It: no te tenemos miedo
Acabas de ver It. Te vas a dormir y reflexionas sobre el poder del miedo. O mejor, sobre el poder de no tener miedo. Pero despiertas en la madrugada... y tu pantalón en el colgador se ha transformado en una mujer fantasma.
No he leído la novela de Stephen King. No sé si será tan aterradora, o si, sostiene el mismo tono paródico. Porque no bromeen más conmigo y reconozcamos que Eso es más que terror. Por no decir que Eso es otra cosa.
It posee los estereotipos del cine para adolescentes.

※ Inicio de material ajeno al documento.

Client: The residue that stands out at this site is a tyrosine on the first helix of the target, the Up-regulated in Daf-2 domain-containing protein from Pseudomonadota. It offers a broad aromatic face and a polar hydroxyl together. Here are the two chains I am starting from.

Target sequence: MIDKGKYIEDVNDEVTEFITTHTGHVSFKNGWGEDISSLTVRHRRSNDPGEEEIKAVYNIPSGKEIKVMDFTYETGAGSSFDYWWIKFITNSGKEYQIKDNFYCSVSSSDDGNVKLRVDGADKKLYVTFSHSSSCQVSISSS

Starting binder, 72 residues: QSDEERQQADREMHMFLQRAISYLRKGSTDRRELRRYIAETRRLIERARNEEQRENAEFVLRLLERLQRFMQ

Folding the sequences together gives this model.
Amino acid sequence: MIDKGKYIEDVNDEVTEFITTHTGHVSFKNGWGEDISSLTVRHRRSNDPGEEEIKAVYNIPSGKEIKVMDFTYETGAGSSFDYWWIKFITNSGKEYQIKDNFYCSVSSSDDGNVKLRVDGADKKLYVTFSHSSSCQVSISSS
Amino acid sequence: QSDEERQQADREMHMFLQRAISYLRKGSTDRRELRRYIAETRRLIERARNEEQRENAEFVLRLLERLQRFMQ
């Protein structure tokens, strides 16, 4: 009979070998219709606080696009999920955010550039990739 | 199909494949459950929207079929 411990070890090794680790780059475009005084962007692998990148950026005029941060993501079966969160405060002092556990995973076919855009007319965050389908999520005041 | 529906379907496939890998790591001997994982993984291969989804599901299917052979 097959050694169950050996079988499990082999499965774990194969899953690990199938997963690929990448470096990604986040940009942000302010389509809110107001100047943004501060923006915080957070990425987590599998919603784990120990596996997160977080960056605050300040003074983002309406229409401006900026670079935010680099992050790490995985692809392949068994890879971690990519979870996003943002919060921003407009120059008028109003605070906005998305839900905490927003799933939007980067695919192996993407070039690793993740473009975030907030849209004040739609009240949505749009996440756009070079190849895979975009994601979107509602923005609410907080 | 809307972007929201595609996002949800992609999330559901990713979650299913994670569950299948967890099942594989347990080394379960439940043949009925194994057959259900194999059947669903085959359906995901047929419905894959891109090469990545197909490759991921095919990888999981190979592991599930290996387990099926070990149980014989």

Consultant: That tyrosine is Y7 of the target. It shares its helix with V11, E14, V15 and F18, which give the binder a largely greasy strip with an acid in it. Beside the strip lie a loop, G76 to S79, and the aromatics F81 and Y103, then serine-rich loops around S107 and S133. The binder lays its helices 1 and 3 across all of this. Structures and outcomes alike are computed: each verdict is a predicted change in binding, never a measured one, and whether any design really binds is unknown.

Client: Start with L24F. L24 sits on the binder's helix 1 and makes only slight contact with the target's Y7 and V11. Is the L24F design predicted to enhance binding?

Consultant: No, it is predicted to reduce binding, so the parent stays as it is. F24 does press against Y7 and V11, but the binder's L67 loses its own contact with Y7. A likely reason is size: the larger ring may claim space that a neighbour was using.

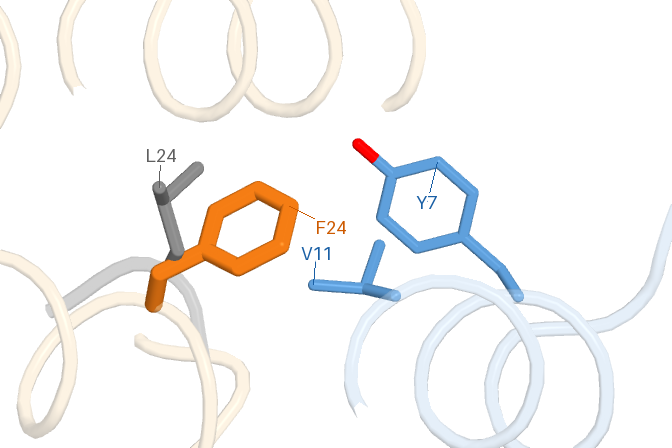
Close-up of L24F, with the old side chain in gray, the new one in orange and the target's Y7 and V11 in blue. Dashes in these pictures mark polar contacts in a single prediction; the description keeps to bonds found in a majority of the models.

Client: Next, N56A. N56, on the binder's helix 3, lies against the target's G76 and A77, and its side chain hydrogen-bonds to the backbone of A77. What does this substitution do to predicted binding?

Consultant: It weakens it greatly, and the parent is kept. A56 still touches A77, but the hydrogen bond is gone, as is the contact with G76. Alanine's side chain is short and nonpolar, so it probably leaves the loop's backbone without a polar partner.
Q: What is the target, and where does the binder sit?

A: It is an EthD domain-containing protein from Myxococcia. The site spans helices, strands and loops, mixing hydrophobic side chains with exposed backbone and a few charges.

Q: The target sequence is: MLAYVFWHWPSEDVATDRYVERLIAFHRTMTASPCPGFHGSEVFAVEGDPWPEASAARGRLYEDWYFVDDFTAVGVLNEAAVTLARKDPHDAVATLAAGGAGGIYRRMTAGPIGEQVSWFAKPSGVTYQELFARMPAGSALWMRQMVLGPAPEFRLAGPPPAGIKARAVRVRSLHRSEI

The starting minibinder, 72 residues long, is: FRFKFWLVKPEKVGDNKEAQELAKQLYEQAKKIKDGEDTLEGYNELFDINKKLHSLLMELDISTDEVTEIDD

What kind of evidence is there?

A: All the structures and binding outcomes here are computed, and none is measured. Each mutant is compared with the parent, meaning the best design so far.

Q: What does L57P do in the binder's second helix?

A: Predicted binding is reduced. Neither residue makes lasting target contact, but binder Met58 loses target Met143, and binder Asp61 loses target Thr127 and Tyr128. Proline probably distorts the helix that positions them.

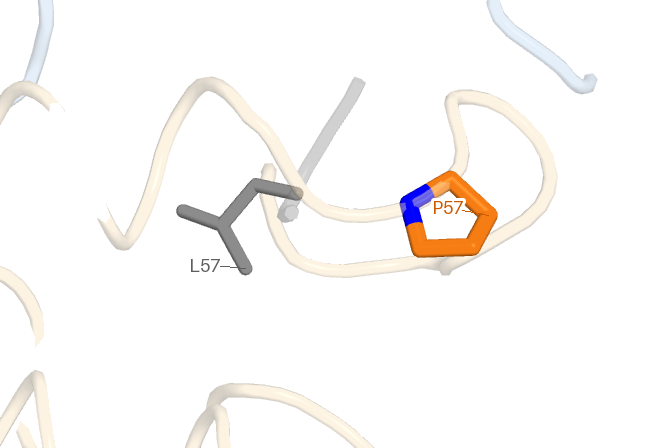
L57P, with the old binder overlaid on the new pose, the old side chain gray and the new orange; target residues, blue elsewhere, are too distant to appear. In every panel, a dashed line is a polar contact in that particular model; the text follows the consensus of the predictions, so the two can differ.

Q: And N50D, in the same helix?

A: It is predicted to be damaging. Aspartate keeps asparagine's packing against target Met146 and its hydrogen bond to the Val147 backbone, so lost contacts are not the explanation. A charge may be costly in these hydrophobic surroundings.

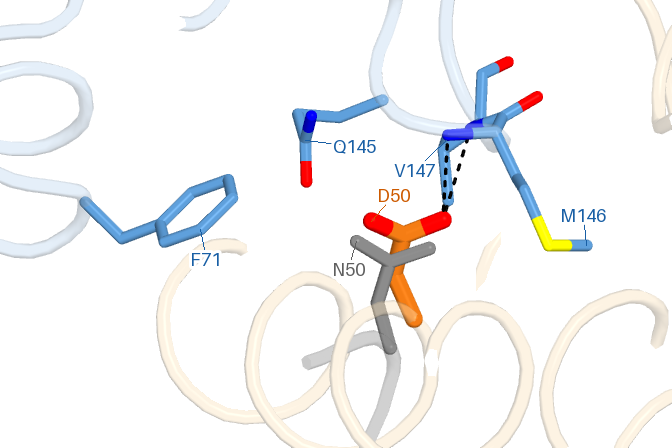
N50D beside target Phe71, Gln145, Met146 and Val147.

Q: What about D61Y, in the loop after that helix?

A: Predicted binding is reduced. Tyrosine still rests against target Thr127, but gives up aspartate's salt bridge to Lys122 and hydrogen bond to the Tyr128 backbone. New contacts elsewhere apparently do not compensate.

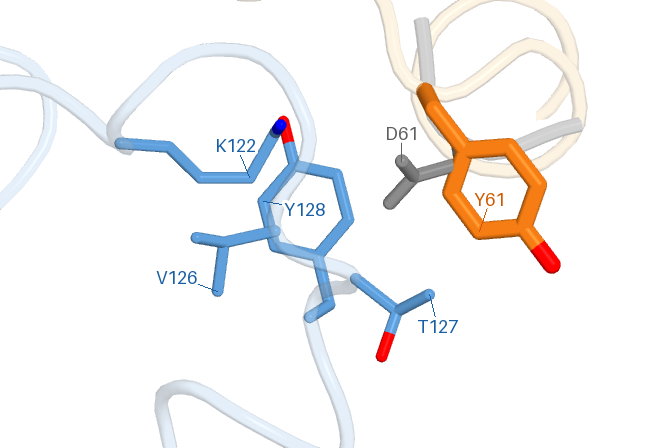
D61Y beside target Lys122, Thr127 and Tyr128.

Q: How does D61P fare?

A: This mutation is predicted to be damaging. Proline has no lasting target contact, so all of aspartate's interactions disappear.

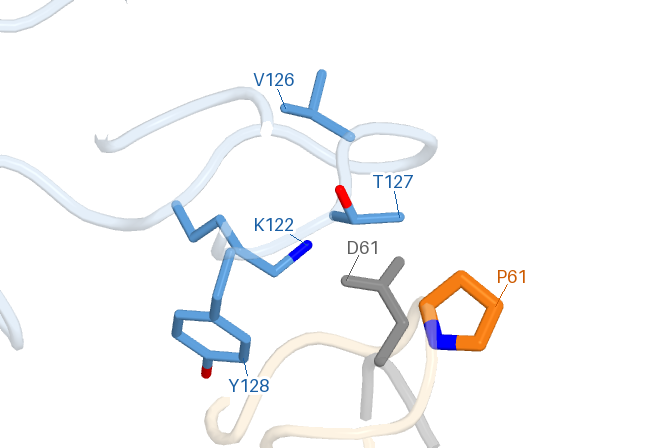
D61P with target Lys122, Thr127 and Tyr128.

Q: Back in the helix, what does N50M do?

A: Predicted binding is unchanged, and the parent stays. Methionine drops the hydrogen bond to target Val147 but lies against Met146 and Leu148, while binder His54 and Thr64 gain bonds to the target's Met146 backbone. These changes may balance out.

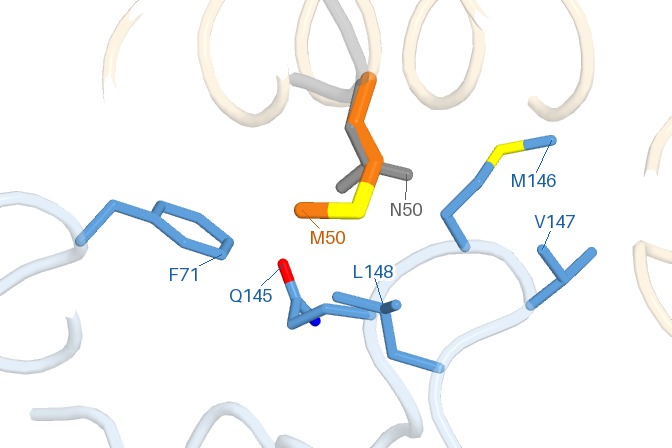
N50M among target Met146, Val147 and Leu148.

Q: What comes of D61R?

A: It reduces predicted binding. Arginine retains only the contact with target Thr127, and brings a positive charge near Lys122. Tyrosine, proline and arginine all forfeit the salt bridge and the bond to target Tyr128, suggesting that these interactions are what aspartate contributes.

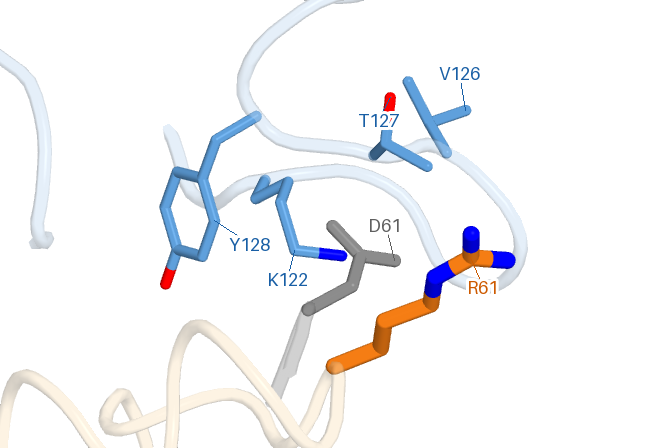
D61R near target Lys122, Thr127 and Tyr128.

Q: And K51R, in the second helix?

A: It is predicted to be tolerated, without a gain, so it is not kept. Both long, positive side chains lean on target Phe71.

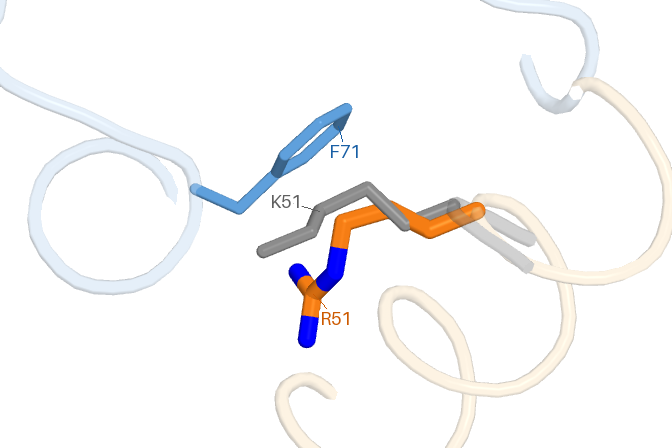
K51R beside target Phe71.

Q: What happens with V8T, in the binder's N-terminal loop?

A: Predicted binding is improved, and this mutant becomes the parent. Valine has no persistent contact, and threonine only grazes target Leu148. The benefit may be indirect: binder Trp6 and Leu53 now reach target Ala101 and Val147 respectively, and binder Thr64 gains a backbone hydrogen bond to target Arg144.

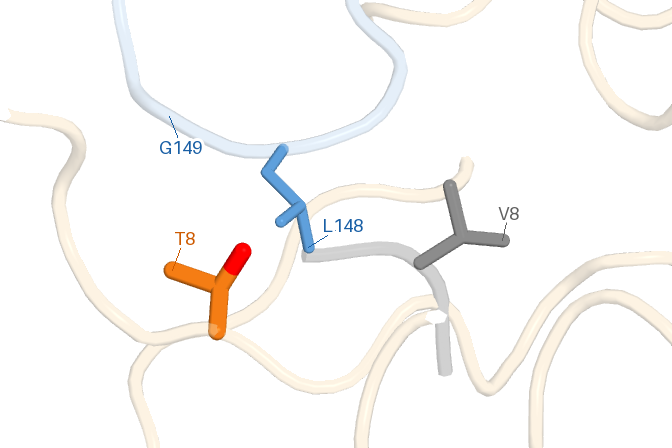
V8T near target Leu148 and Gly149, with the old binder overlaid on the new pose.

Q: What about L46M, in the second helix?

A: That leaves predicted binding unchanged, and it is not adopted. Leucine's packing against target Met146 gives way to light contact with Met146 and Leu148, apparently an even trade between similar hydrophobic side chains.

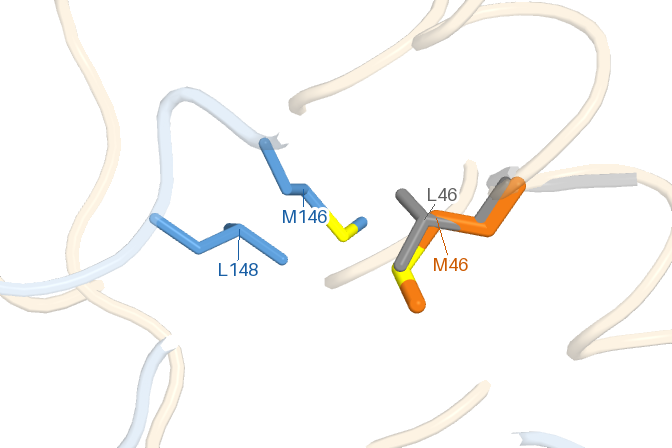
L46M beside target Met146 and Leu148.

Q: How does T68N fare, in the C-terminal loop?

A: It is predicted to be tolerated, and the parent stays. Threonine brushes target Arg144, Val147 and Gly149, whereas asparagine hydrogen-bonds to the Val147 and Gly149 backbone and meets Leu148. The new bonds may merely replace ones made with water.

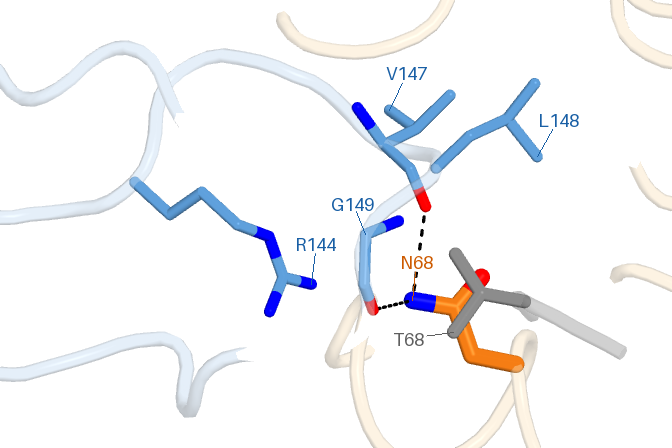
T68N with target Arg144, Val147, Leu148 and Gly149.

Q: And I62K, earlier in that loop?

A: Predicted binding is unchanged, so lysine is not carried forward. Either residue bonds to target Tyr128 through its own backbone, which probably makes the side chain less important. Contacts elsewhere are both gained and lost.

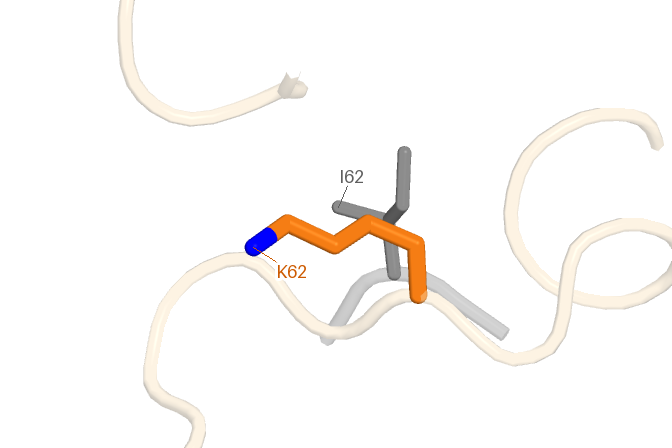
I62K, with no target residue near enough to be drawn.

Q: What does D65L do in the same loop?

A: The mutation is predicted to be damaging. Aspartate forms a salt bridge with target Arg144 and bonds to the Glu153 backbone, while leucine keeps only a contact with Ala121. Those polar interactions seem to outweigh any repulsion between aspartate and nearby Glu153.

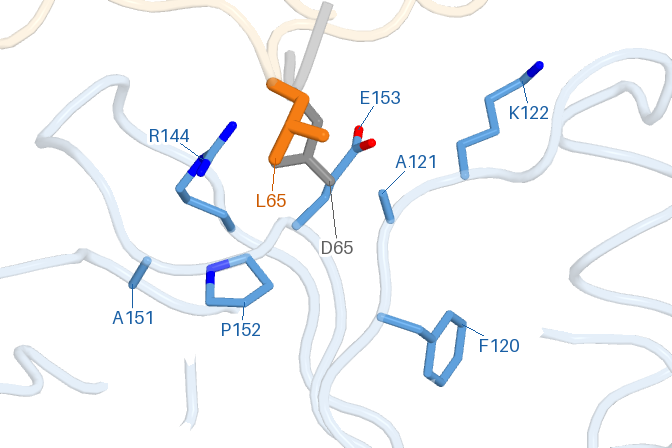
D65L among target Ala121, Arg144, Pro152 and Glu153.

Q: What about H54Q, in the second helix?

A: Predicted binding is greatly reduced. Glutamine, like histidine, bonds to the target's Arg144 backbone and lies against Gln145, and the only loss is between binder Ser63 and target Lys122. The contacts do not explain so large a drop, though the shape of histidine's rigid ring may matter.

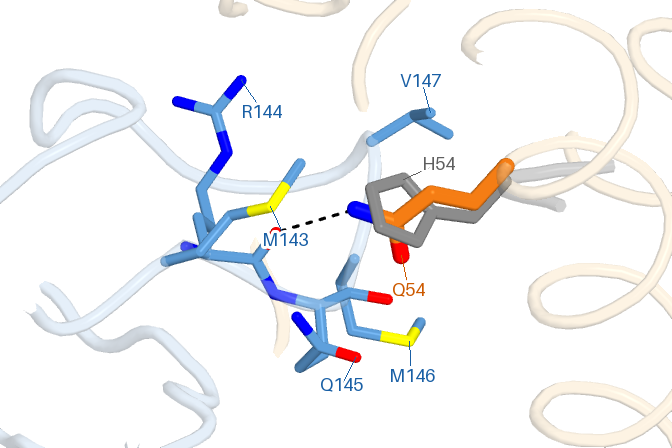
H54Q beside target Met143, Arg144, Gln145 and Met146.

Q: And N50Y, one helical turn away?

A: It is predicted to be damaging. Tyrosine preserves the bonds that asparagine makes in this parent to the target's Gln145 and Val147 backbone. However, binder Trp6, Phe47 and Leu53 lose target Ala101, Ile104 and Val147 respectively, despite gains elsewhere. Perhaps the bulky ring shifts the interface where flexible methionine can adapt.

El Club de los Perdedores (¿podría llamarse de otra manera?) está integrado por marginados, víctimas del bullyng: el freak, el nerd, la chica rebelde, y bla, bla, bla… A eso agréguenle pizcas de miedo por aquí y por allá y ya tienen un éxito del terror adolescente.
El payaso Pennywise recuerda tanto al Guasón de Batman, que durante dos horas esperé la llamada del murciélago en el cielo. Y como recuerda al Guasón, pues no podía faltar Tim Burton. La casa de Neibolt Street tiene que haberla diseñado él. Así como la aparición fantasma de Stan debió salir de una de sus películas.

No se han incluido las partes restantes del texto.